Only one span is wanted from the lines below: from the one with "F52→R and K57→R" up to and including the one with "R52→F + N59→H". Copy it exactly, without images.

***** TASK INPUTS

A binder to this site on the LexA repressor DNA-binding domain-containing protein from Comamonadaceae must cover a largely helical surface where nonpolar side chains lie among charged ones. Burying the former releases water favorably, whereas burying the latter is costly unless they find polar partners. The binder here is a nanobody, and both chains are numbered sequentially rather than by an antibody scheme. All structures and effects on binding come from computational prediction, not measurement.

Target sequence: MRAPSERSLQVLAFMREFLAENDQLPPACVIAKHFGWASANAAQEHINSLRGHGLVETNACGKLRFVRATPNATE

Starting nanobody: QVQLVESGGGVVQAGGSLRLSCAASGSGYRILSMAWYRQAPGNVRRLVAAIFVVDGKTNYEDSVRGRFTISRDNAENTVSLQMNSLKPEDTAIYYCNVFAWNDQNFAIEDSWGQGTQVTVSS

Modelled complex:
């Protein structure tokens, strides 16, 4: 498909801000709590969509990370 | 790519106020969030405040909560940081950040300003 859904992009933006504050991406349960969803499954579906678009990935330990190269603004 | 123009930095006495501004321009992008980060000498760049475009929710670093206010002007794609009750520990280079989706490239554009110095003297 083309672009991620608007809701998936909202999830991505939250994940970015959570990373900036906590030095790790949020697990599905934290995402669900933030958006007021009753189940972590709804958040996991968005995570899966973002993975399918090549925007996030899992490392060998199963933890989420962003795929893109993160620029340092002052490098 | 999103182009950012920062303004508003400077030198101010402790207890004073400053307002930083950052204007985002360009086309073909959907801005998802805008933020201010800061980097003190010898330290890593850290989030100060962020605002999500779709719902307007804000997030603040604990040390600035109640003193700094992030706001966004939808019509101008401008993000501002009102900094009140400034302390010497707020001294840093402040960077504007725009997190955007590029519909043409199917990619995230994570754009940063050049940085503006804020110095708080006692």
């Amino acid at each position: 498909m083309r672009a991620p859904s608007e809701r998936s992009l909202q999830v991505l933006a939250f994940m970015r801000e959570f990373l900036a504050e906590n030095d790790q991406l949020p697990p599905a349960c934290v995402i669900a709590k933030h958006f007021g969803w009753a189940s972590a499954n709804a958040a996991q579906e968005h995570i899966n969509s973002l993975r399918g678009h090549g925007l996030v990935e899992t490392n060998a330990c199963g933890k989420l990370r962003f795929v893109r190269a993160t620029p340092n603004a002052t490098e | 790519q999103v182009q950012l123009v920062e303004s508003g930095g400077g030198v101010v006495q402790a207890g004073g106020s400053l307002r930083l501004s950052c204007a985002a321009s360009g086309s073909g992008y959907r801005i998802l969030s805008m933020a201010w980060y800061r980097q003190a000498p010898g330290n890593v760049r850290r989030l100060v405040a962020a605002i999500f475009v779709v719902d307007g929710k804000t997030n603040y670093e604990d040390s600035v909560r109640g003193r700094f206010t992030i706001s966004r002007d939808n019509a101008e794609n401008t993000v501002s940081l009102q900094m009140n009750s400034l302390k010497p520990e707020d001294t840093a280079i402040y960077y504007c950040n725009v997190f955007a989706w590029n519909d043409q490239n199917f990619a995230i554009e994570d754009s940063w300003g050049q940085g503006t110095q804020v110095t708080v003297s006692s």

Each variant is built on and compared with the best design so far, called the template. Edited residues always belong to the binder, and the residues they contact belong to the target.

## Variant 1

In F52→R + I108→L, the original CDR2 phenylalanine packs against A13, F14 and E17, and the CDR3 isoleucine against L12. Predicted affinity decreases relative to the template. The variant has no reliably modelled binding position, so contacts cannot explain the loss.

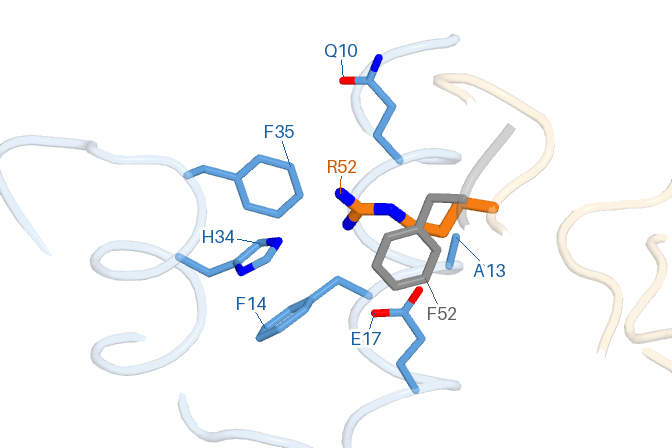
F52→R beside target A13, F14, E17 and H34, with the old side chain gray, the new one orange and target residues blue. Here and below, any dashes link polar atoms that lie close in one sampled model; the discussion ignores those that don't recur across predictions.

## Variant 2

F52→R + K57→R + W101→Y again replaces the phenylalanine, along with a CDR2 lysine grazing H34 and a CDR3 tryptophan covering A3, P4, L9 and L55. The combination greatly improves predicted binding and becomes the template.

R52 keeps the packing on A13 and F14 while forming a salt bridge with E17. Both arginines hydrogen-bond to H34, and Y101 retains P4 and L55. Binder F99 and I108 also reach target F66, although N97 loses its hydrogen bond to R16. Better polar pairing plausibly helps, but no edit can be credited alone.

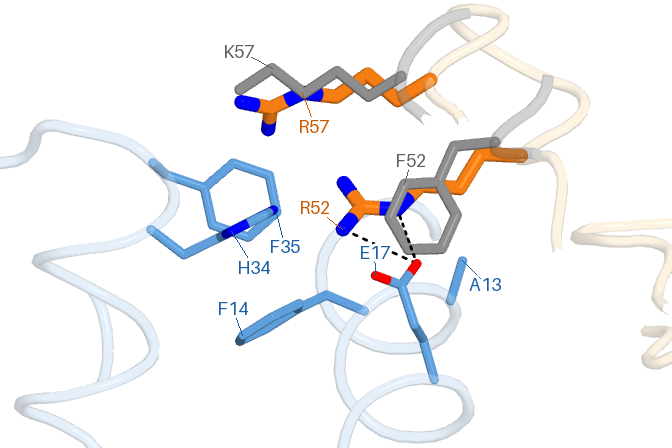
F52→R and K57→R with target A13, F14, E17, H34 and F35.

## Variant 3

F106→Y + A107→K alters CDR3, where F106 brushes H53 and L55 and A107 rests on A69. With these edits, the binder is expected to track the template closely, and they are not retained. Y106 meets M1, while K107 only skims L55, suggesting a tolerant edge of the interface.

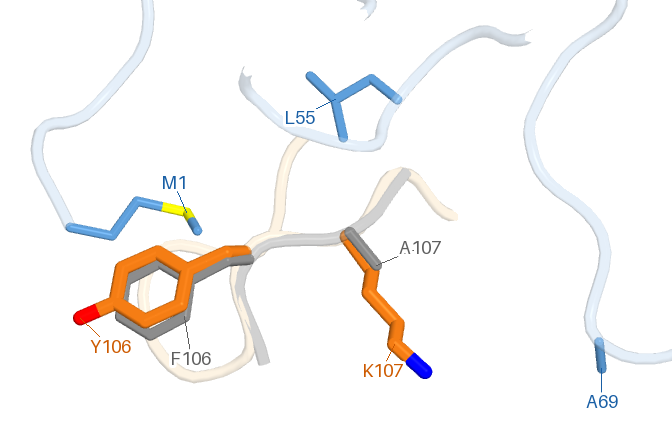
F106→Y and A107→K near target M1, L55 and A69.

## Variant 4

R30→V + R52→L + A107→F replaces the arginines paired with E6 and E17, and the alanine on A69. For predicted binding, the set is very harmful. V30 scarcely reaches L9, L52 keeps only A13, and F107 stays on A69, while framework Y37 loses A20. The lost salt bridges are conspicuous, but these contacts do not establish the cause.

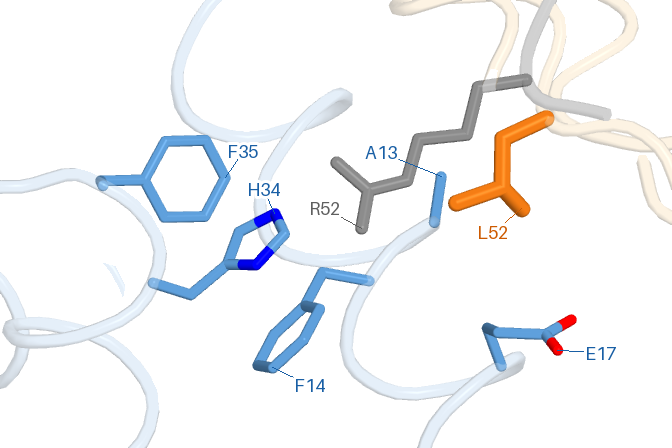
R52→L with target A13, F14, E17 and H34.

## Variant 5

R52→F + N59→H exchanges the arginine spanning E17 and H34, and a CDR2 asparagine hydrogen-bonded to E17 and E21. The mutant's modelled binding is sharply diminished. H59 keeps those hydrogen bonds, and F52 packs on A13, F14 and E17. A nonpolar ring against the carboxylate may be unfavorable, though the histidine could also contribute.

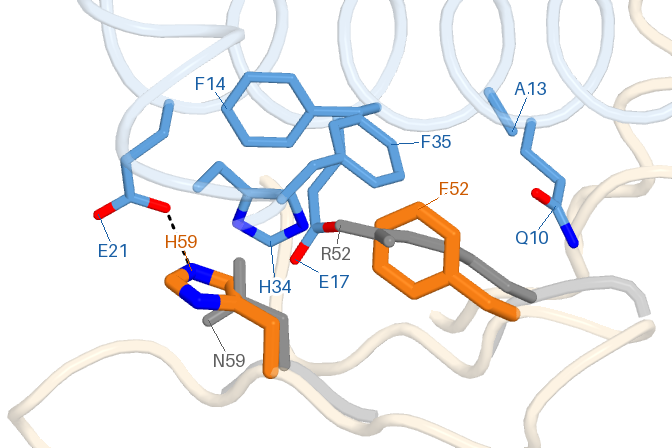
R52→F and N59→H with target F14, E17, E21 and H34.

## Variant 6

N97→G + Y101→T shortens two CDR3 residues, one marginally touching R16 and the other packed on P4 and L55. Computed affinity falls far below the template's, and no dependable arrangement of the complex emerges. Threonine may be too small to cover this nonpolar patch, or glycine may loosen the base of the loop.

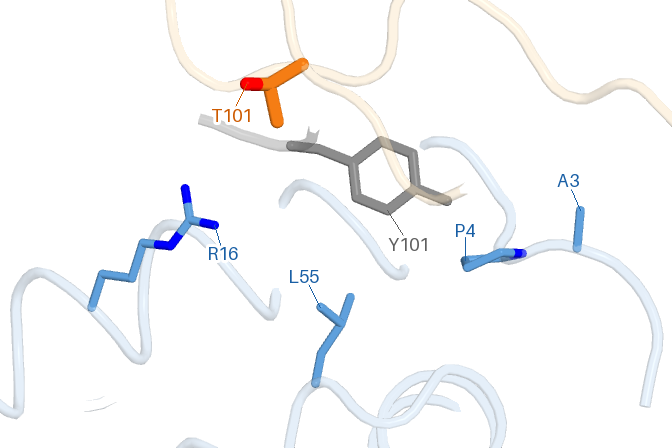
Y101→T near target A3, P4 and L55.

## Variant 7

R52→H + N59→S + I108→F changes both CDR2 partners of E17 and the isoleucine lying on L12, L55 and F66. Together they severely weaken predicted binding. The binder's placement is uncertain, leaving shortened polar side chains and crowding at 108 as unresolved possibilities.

**********
***** TASK INPUTS

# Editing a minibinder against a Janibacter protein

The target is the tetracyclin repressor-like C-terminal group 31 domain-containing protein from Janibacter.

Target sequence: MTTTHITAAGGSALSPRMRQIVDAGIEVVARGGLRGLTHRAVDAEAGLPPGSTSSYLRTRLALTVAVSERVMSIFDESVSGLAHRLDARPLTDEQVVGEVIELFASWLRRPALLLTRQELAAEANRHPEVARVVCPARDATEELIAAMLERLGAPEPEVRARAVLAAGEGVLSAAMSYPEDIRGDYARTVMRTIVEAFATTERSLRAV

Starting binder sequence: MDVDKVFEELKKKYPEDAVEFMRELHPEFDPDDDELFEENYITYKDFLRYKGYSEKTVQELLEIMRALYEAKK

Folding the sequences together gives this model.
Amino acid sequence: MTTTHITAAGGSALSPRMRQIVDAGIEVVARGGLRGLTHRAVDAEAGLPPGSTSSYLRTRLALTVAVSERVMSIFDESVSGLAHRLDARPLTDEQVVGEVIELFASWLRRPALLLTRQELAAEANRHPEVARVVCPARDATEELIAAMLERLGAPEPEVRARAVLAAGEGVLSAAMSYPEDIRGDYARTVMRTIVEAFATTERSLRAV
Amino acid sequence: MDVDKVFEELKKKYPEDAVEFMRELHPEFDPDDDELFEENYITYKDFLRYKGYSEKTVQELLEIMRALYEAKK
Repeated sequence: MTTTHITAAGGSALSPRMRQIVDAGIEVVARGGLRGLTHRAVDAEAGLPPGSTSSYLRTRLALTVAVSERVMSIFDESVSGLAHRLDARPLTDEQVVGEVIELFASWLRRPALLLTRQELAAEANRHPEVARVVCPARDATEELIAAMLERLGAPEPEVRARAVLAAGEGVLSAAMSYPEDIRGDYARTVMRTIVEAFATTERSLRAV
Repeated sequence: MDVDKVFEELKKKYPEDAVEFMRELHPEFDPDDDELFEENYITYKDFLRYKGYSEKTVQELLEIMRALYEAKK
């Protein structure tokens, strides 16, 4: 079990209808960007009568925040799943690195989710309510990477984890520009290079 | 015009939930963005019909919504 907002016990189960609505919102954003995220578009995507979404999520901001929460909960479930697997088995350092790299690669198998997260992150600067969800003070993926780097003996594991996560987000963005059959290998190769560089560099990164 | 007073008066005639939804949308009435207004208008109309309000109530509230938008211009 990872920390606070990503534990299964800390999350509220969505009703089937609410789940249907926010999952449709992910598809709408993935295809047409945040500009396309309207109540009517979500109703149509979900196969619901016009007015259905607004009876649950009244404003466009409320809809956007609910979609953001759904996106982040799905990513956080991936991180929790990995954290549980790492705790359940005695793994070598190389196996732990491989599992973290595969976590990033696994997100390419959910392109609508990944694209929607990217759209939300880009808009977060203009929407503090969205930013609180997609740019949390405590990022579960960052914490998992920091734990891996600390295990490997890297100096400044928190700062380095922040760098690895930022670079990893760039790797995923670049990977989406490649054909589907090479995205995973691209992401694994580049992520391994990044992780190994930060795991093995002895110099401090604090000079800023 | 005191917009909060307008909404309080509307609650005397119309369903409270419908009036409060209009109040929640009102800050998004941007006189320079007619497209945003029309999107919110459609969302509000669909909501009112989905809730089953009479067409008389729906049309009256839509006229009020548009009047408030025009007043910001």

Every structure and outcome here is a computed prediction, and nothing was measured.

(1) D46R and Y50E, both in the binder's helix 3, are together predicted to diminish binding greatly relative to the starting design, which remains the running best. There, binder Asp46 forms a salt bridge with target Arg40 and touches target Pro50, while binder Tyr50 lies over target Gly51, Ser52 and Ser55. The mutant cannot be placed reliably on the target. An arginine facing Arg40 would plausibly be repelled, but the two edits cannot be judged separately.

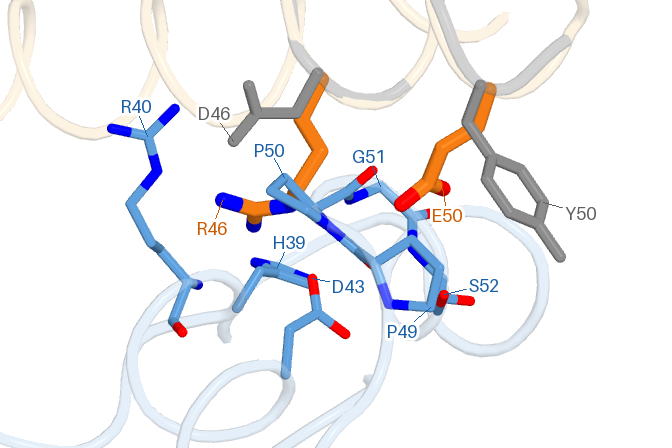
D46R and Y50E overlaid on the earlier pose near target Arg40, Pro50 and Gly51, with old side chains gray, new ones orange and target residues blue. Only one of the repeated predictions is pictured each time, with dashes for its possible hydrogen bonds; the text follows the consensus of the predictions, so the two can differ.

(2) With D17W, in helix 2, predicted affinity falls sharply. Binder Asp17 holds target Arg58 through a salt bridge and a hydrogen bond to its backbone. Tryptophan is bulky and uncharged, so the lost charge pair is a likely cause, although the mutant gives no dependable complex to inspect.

**********

### TASK ANSWER
F52→R and K57→R with target A13, F14, E17, H34 and F35.

## Variant 3

F106→Y + A107→K alters CDR3, where F106 brushes H53 and L55 and A107 rests on A69. With these edits, the binder is expected to track the template closely, and they are not retained. Y106 meets M1, while K107 only skims L55, suggesting a tolerant edge of the interface.

F106→Y and A107→K near target M1, L55 and A69.

## Variant 4

R30→V + R52→L + A107→F replaces the arginines paired with E6 and E17, and the alanine on A69. For predicted binding, the set is very harmful. V30 scarcely reaches L9, L52 keeps only A13, and F107 stays on A69, while framework Y37 loses A20. The lost salt bridges are conspicuous, but these contacts do not establish the cause.

R52→L with target A13, F14, E17 and H34.

## Variant 5

R52→F + N59→H exchanges the arginine spanning E17 and H34, and a CDR2 asparagine hydrogen-bonded to E17 and E21. The mutant's modelled binding is sharply diminished. H59 keeps those hydrogen bonds, and F52 packs on A13, F14 and E17. A nonpolar ring against the carboxylate may be unfavorable, though the histidine could also contribute.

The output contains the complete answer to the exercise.